И она успокоилась. Первые дни, правда, горесть ее по любимой тетушке была как бы безутешна, и на совершаемых ежедневно в придворной церкви панихидах из глаз ее текли обильные слезы. Но источник слез у нее, как это бывает у неглубоких натур, довольно скоро иссяк. Да к тому же надо было позаботиться ведь о трауре! Заседавшая в Летнем дворце, где оставалось еще тело почившей императрицы, печальная комиссия назначила траур на целый год с распределением на четыре квартала. Чтобы комиссия как-нибудь не напутала насчет нарядов, принцесса нарочно откомандировала туда своего нового гофмейстера Миниха-сына с подробной инструкцией.
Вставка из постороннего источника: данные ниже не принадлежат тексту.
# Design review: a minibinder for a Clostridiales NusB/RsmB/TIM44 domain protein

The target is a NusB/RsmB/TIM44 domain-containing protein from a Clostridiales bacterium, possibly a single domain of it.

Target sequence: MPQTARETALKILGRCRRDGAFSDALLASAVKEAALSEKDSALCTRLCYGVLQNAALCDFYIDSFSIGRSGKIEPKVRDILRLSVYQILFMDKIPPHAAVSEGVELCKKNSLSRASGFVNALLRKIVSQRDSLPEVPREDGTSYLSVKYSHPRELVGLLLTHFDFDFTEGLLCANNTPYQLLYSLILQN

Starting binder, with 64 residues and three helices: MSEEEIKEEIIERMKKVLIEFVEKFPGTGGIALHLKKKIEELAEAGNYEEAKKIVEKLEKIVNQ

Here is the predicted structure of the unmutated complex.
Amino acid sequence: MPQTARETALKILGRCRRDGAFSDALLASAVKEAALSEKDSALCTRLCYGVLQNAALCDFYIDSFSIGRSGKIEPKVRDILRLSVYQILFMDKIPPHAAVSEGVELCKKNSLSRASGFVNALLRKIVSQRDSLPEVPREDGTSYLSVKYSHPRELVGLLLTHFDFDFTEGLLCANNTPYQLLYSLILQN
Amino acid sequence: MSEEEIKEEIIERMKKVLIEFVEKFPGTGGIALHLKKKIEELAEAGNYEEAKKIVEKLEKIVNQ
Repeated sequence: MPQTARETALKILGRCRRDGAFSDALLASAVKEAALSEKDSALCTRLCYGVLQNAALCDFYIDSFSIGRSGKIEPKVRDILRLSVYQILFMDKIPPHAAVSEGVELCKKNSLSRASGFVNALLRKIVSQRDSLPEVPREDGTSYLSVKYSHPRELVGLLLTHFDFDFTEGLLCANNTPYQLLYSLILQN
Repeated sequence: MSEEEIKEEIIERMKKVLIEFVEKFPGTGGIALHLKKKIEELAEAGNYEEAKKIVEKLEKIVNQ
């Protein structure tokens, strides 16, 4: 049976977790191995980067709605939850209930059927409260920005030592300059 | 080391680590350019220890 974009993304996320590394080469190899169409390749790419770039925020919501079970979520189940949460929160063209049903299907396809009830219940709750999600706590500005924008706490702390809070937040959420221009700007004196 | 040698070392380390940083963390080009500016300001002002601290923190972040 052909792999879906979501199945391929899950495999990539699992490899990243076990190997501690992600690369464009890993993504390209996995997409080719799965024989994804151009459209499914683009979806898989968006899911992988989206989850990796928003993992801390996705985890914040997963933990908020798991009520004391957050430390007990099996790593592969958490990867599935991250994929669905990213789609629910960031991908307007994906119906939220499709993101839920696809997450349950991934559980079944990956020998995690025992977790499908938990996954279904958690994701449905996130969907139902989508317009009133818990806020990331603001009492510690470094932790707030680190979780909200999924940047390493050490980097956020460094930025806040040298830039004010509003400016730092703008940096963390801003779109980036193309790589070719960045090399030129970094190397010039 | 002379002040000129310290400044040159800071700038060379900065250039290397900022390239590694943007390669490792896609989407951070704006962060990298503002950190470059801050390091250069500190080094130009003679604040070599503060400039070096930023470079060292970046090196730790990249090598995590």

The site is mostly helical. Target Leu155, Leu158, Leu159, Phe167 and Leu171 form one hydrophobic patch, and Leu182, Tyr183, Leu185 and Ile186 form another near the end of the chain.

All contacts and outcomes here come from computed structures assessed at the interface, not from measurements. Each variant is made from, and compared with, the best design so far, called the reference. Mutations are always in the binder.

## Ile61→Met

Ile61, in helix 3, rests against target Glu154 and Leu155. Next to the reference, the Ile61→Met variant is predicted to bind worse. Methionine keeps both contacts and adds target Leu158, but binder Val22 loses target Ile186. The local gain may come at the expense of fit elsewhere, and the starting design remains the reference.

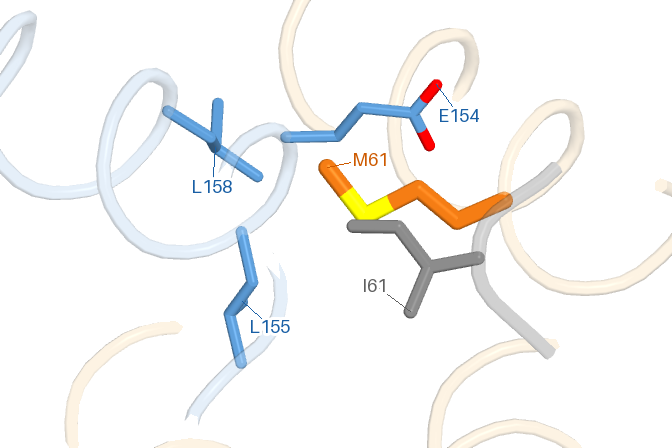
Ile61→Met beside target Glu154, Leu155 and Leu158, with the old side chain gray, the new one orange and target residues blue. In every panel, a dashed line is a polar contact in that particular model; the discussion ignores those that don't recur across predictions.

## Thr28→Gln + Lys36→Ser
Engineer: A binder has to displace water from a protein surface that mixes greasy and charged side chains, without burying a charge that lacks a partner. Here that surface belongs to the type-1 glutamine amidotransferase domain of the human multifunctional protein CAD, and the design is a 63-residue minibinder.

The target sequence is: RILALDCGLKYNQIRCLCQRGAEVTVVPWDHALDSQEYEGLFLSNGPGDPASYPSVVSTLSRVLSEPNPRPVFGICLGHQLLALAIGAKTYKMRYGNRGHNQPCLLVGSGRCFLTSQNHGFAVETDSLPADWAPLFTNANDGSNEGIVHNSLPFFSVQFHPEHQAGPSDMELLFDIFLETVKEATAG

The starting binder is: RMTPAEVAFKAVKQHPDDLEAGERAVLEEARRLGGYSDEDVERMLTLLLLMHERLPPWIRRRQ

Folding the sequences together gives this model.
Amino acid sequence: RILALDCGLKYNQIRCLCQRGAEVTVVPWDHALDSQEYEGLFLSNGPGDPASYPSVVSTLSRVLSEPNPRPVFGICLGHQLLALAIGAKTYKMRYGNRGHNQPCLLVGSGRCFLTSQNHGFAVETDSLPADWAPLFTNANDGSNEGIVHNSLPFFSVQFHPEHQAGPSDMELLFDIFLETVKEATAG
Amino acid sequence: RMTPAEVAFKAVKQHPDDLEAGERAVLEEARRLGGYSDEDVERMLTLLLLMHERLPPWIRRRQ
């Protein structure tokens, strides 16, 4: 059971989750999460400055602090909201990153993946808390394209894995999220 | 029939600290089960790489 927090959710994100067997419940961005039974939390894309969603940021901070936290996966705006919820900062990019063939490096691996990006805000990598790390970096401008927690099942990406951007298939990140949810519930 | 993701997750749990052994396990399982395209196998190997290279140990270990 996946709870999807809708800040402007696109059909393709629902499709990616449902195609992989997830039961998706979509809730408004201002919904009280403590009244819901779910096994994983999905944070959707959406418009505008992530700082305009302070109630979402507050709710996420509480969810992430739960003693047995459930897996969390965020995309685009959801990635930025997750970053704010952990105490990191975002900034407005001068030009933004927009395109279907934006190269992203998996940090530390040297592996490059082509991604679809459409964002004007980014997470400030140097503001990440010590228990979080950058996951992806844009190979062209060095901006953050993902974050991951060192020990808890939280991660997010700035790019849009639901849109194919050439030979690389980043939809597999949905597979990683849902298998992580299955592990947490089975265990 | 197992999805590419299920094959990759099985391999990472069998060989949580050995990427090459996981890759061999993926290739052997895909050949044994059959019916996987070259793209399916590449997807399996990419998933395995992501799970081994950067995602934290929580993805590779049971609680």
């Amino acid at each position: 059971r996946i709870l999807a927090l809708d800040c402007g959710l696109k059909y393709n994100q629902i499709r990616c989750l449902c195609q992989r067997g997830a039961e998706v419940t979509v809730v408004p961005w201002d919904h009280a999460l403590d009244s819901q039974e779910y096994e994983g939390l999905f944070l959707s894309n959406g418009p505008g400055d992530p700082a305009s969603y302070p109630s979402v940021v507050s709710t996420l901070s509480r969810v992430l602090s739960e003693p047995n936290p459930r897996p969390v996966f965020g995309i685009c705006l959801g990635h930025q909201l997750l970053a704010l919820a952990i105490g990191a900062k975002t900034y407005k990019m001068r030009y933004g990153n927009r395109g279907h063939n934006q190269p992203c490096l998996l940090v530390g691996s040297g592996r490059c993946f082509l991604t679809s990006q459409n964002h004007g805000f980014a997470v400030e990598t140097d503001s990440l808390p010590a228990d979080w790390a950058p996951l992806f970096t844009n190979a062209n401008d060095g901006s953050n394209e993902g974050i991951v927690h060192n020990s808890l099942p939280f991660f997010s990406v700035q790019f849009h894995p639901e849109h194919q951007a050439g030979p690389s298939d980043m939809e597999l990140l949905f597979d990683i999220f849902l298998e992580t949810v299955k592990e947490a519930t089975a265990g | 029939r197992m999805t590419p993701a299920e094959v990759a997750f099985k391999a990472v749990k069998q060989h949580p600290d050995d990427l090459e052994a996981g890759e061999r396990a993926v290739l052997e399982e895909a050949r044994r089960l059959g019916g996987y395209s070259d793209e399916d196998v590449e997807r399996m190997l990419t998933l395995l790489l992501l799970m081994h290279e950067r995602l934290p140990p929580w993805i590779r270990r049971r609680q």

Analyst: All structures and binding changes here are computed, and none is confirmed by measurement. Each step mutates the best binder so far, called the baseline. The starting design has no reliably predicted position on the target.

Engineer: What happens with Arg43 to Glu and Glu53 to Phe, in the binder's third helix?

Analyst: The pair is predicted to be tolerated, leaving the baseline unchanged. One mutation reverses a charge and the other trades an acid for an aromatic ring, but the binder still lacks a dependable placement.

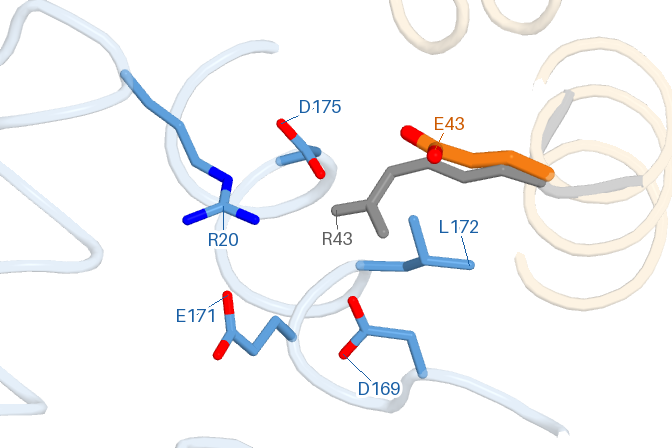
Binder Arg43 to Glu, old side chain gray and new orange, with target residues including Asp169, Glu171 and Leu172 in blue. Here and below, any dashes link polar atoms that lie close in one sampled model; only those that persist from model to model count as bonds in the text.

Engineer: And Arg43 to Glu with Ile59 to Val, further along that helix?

Сообразно последней, было выработано описание траурного одеяния как самой принцессы, так и цесаревны Елизаветы Петровны.

Интересовал Анну Леопольдовну, понятно, и печальный наряд покойной государыни: серебряной парчи шлафор и такая же роба, украшенная серебряным шнуром и широкими большими лентами, белые лайковые башмаки с белыми и желтыми лентами и пунцового бархата одеяло с золотым позументом. Пышному наряду отвечала и вся обстановка царицыной опочивальни и прилегавшего к ней малого зала: стены были обиты малиновой материей, а пол зеленым сукном, тогда как в остальных помещениях стены, потолки, полы, печи, а также зеркала и мебель были затянуты черным сукном.

— Тетушка не выносила черного цвета, — говорила принцесса. — Так пускай же и теперь вокруг нее не будет ничего мрачного.
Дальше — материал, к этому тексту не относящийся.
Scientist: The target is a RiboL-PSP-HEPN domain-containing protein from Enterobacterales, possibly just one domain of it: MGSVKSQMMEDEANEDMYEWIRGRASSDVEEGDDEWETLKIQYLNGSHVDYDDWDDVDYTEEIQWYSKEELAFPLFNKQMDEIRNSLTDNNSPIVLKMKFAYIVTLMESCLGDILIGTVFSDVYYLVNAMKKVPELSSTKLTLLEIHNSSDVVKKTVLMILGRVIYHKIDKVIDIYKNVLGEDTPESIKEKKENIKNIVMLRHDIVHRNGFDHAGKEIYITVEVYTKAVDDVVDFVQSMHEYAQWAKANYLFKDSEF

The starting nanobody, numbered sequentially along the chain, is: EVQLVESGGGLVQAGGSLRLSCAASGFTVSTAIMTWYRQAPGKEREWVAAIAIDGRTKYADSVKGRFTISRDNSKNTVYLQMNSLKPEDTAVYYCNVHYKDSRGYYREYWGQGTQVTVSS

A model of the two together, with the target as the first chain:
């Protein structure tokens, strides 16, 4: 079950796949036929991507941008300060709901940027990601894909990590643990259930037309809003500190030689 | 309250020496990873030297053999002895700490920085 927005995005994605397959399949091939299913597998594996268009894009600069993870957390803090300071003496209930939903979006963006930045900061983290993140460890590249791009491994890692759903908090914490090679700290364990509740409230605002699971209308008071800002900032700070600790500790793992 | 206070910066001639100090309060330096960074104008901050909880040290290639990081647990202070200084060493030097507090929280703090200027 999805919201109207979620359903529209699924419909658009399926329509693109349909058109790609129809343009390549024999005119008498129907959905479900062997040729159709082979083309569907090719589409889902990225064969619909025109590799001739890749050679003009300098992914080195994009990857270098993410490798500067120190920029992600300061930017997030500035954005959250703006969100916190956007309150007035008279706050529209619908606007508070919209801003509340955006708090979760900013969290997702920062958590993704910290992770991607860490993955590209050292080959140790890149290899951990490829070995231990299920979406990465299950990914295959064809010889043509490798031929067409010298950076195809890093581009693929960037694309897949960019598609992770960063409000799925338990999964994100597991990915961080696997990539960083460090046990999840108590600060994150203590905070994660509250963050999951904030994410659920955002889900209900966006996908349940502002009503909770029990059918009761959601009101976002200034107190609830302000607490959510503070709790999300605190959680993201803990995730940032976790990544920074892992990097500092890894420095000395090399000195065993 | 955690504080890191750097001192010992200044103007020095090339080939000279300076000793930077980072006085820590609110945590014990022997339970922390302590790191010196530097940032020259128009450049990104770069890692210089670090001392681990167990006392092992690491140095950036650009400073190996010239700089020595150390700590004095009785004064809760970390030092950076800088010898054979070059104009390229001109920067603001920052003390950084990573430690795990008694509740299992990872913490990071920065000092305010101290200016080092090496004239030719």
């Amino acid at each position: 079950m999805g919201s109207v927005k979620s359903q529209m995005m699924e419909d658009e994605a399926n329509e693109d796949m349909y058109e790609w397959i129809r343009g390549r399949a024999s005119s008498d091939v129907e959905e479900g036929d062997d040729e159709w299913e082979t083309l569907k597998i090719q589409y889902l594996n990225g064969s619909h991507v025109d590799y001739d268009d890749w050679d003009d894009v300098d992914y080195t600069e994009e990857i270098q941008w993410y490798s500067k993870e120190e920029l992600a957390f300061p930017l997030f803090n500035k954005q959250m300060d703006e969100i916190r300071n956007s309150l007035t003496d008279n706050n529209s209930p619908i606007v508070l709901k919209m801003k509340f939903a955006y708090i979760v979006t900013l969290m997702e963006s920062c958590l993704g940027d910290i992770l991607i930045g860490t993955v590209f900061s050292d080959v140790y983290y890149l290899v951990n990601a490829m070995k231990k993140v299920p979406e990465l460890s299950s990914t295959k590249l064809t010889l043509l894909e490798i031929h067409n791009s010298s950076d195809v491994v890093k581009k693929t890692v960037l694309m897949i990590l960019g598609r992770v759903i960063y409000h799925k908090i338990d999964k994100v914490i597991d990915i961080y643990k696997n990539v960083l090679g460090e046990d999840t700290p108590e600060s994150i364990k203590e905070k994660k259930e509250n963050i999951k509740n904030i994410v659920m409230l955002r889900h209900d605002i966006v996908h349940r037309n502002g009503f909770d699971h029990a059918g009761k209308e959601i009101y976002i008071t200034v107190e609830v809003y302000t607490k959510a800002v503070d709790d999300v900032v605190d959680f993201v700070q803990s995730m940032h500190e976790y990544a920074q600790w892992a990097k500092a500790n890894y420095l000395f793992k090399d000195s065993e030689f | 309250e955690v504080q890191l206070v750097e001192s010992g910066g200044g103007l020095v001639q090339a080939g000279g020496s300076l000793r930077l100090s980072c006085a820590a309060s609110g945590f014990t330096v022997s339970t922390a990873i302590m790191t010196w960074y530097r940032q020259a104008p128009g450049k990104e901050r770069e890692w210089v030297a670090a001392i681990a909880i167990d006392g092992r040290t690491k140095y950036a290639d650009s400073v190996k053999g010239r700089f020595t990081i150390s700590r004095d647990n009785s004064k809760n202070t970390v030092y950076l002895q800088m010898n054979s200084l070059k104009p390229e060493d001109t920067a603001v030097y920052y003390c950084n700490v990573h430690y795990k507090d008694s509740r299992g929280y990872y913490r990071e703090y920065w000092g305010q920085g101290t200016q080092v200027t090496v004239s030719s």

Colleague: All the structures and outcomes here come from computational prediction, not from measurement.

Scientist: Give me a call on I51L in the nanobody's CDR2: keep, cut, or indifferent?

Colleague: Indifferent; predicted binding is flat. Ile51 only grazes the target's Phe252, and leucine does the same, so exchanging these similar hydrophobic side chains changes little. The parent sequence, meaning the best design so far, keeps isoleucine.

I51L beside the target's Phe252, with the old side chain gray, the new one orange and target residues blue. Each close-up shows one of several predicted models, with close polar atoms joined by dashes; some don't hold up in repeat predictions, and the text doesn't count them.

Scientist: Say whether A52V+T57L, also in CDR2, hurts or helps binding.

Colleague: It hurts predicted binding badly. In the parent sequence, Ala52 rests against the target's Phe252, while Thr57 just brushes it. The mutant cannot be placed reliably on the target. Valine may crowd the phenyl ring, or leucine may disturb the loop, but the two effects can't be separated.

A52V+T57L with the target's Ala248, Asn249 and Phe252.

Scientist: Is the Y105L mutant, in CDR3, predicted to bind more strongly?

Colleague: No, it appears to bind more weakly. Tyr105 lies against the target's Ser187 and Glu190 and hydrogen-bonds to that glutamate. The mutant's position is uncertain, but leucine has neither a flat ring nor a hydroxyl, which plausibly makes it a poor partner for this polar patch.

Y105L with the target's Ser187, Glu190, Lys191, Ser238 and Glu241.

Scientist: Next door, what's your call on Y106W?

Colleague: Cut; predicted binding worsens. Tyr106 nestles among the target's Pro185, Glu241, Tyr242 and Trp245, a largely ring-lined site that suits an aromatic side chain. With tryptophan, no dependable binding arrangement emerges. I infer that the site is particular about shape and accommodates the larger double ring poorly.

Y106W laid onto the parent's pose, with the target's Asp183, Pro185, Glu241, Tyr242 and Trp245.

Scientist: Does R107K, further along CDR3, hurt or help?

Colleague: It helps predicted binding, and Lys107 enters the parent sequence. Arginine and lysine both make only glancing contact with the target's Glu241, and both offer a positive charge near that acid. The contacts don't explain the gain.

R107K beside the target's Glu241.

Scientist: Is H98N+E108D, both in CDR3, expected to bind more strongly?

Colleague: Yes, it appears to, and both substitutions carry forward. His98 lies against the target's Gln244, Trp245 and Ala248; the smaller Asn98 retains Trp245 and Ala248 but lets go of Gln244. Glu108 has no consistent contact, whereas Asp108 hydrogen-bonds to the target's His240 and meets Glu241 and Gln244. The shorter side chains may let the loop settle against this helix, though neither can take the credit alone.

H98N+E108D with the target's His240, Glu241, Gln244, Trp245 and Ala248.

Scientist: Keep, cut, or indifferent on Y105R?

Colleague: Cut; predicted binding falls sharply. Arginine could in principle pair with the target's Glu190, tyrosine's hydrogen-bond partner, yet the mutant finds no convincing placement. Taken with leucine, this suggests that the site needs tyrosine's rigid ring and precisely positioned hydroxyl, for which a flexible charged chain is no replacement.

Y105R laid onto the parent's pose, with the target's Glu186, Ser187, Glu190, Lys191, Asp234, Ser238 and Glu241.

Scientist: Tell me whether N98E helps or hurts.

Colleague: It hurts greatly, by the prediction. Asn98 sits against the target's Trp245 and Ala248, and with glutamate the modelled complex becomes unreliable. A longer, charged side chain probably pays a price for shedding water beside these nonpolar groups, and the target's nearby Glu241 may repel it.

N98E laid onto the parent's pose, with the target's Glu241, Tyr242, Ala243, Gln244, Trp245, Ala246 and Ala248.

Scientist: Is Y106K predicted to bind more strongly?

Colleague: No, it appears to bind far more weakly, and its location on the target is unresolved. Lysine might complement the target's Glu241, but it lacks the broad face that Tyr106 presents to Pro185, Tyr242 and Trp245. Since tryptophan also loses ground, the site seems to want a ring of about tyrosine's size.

Своим собственным глубоким трауром, впрочем, принцесса была довольна.

— Граф Линар тоже ведь находил, что черный цвет мне очень к лицу, — заметила она своим двум фавориткам фрейлине Юлиане Менгден и камер-юнгфере Лили Врангель, когда на третий или четвертый день при их помощи облекалась опять в траур.
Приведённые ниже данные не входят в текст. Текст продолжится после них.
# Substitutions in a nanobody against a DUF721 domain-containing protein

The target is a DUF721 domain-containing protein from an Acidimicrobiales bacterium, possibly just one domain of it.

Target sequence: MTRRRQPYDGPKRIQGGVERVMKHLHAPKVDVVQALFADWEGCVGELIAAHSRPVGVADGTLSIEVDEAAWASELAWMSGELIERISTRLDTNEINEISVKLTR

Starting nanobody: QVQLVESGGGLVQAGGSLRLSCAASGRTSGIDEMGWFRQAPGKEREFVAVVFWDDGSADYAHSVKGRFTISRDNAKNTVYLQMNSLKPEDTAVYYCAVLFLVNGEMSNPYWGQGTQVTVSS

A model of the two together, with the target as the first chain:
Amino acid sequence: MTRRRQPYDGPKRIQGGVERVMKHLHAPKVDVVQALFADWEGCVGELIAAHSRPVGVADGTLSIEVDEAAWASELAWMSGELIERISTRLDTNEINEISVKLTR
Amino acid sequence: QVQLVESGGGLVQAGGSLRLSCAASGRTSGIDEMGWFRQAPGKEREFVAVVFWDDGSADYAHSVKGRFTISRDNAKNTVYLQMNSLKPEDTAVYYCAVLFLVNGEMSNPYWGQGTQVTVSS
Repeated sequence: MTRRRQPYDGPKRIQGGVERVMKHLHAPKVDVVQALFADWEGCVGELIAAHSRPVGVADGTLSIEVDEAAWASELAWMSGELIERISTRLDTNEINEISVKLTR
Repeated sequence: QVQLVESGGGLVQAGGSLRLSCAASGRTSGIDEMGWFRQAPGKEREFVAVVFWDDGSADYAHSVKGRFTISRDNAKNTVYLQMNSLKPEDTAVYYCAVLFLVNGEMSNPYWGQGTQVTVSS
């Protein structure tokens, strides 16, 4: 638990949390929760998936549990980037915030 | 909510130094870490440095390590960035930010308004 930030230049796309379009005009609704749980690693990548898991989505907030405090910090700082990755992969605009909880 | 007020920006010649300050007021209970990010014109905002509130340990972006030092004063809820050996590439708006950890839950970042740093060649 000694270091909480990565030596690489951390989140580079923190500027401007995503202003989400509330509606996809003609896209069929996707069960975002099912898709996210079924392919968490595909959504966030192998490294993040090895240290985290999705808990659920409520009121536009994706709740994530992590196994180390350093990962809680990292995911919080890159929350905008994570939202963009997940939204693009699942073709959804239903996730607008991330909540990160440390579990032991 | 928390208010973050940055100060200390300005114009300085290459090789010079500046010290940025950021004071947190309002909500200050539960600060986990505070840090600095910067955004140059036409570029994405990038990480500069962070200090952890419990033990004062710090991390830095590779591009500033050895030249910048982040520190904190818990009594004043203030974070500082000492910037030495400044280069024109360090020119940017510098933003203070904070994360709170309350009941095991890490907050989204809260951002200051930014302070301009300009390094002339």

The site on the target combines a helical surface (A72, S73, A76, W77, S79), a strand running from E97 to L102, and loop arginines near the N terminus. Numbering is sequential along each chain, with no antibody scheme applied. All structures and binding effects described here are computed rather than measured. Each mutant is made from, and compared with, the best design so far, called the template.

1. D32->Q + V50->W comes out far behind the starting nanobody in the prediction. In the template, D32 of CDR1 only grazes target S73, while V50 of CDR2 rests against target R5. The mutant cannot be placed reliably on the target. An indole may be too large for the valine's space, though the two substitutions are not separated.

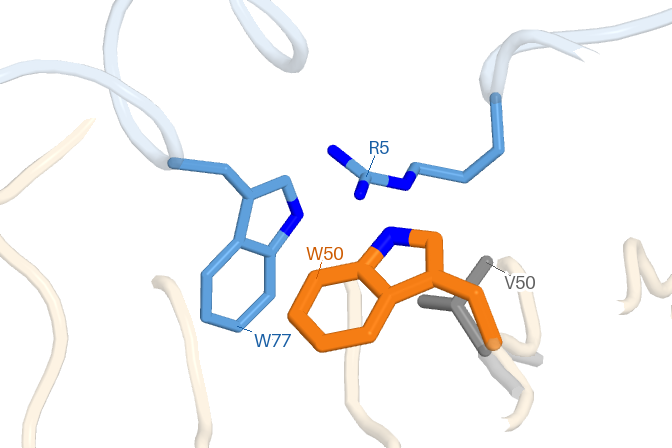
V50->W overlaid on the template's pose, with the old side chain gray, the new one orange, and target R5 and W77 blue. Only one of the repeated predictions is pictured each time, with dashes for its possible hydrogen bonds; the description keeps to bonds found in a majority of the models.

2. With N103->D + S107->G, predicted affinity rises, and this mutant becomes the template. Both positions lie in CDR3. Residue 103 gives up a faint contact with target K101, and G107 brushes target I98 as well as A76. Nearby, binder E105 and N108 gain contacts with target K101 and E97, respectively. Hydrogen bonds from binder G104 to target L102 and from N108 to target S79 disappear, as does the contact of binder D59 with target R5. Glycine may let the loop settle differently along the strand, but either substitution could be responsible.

— А ваше высочество все еще не забыли своего рыцаря? — сказала Юлиана. — Пора бы, кажется.

— И никогда не забуду! Это единственный светлый луч в моей тусклой жизни.

— Но у вас есть теперь и муж, и сын…

— Что ж из того? Мои отношения к Линару так же чисты, как в средние века были отношения между рыцарями и дамами их сердца. У меня одно только желание, чтобы его назначили опять посланником к нам в Петербург!

В это время послышался легкий стук в дверь и голос пажа:

— Письмо из-за границы!

Анна Леопольдовна схватилась за сердце.

— Это от него! Я это чувствовала… Войди!

Вошедший паж с низким поклоном подал ей запечатанный конверт. Принцесса дрожащими пальцами вскрыла и развернула письмо. На оживленном лице ее выразилось полное разочарование.

— Из Мекленбурга от отца!

— Отец ваш, верно, прослышал тоже про смертельную болезнь государыни, — заметила Юлиана. — Уж не хочет ли он приехать в Петербург?

— Он ожидает только официального приглашения.

— Бога ради, принцесса, не зовите его сюда! При своем неуживчивом характере он наверное повздорит с Бироном, и тогда все пойдет вверх дном.

— Ты думаешь?.. Чего ты тут ждешь? — обратилась Анна Леопольдовна к стоявшему еще на месте пажу.

— У меня еще письмо к баронессе Врангель, — отвечал паж, поглядывая в нерешительности поочередно то на молоденькую камер-юнгферу, то на молодую фрейлину.

— Дайте-ка сюда, — сказала фрейлина, отнимая у него письмо.

— Да ведь оно не к тебе, Юлиана, а к Лили? — вступилась принцесса.

— Но я отвечаю за нее перед вашим высочеством.

— Все равно. Чужих писем, милая, не читают. Отдай ей его сейчас, она нам уже скажет, от кого оно.

— Право, не знаю, кто мог бы мне писать? — недоумевая, отозвалась Лили и, распечатав письмо, стала его читать.

Вдруг хорошенькое лицо ее до ушей залило горячим румянцем.

— Вот видите, принцесса! — воскликнула Юлиана. — От кого письмо, Лили? — говори.

— От моей лифляндской кузины Мизи Врангель.

— Неправда! Зачем же ты так покраснела?

— Божусь вам, что от нее.

— А не от Самсонова?

— От какого Самсонова? — спросила Анна Леопольдовна.

— Да от молочного брата ее покойной сестры Дези. Покажи-ка.

— Подпись, извольте, я вам покажу, — сказала Лили и, накрыв ладонью самый текст письма, оставила на виду одну лишь подпись.

— "Deine dich liebende Cousine Misi Wrangel", - прочитала Юлиана. — Гм… верно. Но что она тебе пишет?